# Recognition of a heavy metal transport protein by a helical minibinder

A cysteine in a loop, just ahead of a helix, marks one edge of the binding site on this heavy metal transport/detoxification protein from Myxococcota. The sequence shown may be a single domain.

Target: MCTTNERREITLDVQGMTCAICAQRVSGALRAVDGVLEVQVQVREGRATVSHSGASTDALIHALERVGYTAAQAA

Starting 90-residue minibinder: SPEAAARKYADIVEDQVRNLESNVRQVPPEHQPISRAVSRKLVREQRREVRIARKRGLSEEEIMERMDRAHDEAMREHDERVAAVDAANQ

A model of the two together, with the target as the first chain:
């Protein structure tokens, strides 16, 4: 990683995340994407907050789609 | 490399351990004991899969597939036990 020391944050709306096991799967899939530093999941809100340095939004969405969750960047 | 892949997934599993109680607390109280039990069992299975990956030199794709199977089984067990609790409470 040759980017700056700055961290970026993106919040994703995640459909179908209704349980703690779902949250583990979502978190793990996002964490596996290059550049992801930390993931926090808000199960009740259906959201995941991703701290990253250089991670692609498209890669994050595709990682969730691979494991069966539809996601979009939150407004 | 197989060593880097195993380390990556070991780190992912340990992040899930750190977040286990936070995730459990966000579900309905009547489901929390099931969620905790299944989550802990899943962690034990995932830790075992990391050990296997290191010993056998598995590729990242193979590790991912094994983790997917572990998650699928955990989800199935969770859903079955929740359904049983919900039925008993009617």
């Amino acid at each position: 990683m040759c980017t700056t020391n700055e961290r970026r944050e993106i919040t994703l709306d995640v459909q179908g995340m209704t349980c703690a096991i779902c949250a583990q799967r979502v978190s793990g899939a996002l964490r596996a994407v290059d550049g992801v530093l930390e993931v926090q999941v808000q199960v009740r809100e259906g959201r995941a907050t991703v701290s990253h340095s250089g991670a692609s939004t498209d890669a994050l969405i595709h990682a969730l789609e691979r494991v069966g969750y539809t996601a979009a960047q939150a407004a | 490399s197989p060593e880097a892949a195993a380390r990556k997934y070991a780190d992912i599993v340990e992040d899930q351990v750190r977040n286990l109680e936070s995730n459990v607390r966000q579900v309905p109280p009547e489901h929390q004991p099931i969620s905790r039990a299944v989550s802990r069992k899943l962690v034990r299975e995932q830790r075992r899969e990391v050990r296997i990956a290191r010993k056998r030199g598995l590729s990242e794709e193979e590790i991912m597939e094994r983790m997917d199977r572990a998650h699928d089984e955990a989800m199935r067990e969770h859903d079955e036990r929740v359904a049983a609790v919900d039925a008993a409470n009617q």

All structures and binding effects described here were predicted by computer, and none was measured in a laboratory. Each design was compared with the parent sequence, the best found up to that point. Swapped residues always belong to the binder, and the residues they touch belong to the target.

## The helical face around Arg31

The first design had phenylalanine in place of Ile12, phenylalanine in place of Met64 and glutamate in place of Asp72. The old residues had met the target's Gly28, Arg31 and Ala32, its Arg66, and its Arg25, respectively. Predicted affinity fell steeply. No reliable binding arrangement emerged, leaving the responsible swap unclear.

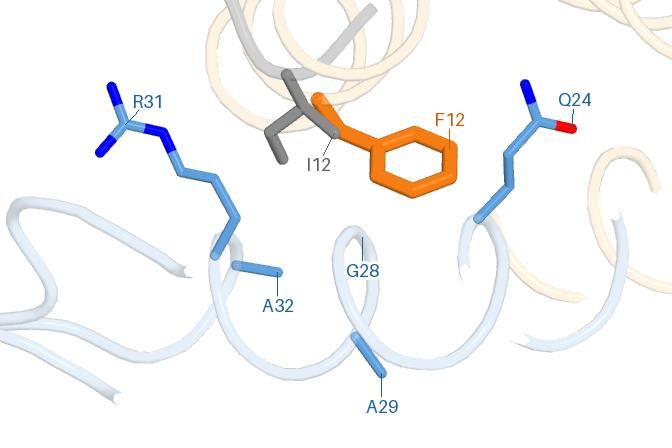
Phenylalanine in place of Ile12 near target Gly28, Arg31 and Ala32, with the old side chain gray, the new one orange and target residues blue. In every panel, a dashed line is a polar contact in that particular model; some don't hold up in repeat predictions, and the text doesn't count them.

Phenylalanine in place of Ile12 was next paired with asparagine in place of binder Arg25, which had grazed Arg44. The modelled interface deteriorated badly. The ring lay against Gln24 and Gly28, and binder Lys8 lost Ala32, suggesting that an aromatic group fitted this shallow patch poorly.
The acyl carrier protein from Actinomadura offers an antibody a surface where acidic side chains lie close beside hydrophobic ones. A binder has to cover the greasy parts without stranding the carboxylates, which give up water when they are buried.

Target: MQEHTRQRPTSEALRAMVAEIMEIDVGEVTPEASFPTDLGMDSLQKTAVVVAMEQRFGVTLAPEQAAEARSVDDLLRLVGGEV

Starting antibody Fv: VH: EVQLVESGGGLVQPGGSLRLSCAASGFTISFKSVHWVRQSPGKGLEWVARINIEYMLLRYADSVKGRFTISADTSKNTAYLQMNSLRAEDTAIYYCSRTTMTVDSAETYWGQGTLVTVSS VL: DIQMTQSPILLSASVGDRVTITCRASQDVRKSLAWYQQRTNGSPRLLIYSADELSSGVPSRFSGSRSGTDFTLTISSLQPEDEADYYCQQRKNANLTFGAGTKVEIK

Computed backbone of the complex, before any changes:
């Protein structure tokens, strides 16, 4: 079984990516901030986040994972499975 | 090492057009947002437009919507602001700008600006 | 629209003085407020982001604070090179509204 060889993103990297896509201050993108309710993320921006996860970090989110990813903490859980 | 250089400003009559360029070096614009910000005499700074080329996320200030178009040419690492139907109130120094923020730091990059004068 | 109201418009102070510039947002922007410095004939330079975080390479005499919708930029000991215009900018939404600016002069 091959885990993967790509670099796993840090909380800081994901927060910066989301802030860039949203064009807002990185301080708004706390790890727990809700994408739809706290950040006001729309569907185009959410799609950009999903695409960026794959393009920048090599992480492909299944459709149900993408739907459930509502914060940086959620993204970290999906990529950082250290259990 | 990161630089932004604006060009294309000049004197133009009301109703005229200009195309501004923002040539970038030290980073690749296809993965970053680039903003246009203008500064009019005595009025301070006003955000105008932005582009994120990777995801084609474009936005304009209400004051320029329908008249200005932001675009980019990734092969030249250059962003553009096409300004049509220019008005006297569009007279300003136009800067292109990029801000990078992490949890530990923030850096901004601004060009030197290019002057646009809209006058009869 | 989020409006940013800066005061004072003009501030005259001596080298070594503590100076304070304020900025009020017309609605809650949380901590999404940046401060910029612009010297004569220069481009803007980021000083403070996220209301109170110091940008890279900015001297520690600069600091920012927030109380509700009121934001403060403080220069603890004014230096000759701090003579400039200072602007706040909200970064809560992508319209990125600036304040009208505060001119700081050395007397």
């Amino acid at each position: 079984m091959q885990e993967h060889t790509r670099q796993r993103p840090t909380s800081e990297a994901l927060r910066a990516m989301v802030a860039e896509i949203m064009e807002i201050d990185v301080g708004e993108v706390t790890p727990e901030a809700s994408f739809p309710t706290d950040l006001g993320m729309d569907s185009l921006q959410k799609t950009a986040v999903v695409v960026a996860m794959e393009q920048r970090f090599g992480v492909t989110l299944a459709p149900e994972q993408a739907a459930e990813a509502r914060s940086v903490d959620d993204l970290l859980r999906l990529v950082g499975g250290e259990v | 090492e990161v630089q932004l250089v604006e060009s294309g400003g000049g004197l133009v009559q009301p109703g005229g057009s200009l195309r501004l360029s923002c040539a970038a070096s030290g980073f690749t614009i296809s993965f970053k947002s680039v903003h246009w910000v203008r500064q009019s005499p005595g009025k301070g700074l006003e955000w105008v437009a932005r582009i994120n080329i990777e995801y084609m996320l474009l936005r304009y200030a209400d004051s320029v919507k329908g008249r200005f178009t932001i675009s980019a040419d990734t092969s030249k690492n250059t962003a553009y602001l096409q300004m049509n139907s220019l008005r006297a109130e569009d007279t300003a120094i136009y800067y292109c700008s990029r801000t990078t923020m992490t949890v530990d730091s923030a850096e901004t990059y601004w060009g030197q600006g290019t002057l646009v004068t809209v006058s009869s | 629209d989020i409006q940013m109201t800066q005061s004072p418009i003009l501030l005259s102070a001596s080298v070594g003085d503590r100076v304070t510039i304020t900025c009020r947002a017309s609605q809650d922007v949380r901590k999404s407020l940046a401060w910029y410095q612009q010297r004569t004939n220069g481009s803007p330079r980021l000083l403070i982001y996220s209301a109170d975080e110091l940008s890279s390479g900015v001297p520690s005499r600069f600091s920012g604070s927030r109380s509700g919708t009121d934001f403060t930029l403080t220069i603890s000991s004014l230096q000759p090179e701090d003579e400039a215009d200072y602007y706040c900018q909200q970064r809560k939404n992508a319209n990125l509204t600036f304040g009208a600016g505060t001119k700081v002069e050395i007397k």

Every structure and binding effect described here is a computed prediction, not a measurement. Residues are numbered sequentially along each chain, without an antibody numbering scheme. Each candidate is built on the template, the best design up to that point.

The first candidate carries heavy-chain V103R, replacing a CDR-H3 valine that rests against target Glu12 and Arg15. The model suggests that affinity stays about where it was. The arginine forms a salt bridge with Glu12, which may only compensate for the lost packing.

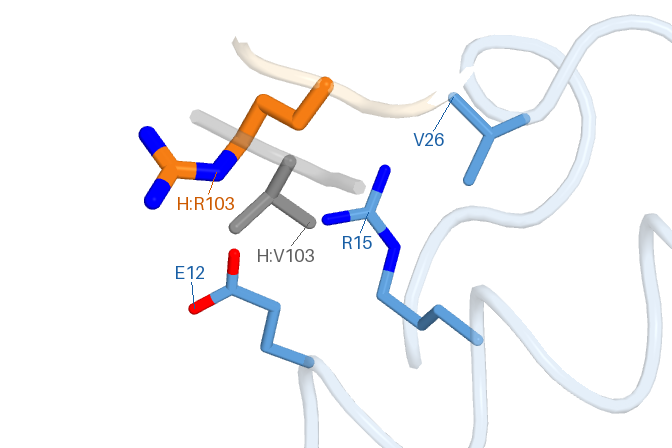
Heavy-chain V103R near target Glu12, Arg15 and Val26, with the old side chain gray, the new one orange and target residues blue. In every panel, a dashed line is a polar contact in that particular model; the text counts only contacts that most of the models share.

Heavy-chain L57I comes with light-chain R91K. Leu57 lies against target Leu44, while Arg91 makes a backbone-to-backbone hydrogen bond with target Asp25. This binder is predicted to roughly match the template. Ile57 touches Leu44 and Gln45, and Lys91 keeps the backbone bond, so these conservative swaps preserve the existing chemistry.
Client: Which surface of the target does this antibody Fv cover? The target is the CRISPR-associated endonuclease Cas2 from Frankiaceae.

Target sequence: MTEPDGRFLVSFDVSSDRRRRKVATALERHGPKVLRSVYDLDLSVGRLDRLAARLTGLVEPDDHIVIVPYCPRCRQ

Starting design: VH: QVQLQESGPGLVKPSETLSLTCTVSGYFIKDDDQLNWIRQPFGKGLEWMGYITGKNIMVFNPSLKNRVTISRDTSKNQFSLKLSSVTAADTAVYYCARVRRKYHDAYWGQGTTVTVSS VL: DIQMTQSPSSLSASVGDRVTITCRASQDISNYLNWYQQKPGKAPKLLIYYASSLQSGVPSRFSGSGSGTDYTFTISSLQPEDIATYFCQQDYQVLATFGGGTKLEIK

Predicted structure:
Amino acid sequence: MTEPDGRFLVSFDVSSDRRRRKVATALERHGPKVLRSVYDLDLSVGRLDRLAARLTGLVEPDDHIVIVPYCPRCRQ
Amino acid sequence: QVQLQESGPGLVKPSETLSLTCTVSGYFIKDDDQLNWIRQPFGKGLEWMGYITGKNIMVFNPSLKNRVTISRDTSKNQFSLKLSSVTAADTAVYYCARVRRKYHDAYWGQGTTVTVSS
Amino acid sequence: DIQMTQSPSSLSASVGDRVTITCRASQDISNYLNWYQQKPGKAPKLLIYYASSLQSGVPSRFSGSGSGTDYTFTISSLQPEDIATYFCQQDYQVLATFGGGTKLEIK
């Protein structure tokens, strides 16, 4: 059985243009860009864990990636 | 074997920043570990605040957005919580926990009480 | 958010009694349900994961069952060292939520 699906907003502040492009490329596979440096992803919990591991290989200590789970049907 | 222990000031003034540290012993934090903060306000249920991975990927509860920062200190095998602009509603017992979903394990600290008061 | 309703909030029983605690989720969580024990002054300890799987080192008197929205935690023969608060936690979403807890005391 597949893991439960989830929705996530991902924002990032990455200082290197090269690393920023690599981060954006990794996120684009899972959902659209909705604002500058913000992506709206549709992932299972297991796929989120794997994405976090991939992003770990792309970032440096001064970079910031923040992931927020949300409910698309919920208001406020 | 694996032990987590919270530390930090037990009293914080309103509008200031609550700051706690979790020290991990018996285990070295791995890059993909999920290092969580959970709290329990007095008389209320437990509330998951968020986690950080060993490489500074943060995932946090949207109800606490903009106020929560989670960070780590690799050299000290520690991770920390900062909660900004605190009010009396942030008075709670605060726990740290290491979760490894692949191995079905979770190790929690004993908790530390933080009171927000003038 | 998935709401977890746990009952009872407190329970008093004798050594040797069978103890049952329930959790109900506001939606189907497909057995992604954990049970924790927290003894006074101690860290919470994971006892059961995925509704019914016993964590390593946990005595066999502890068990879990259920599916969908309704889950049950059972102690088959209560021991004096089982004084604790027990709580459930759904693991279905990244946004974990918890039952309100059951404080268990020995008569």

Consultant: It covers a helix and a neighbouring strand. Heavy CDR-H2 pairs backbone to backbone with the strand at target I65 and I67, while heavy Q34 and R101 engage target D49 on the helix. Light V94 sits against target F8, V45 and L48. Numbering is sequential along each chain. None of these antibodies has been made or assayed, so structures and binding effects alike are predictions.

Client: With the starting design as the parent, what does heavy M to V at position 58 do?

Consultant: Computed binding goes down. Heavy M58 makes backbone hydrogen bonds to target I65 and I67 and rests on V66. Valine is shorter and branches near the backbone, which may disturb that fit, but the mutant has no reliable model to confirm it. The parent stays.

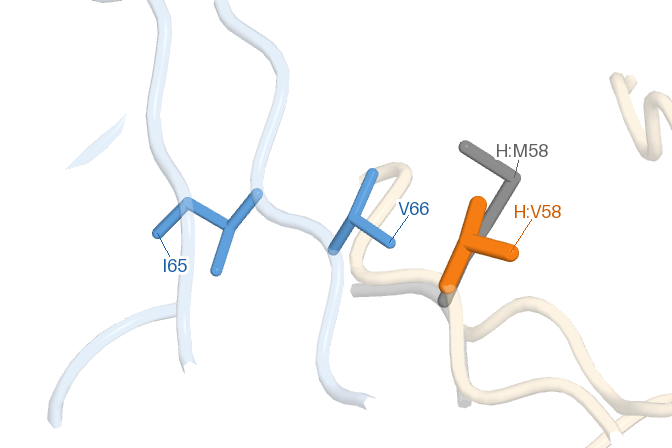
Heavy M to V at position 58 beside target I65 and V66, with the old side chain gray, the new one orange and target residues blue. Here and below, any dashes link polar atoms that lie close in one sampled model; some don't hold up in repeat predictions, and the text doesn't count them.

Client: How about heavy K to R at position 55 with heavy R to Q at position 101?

★ ★ ★

◆ **Required action**:
Within the data above, filter for lines containing the word "doesn" and copy each one.

◆ **Reply**:
Phenylalanine in place of Ile12 near target Gly28, Arg31 and Ala32, with the old side chain gray, the new one orange and target residues blue. In every panel, a dashed line is a polar contact in that particular model; some don't hold up in repeat predictions, and the text doesn't count them.
Heavy M to V at position 58 beside target I65 and V66, with the old side chain gray, the new one orange and target residues blue. Here and below, any dashes link polar atoms that lie close in one sampled model; some don't hold up in repeat predictions, and the text doesn't count them.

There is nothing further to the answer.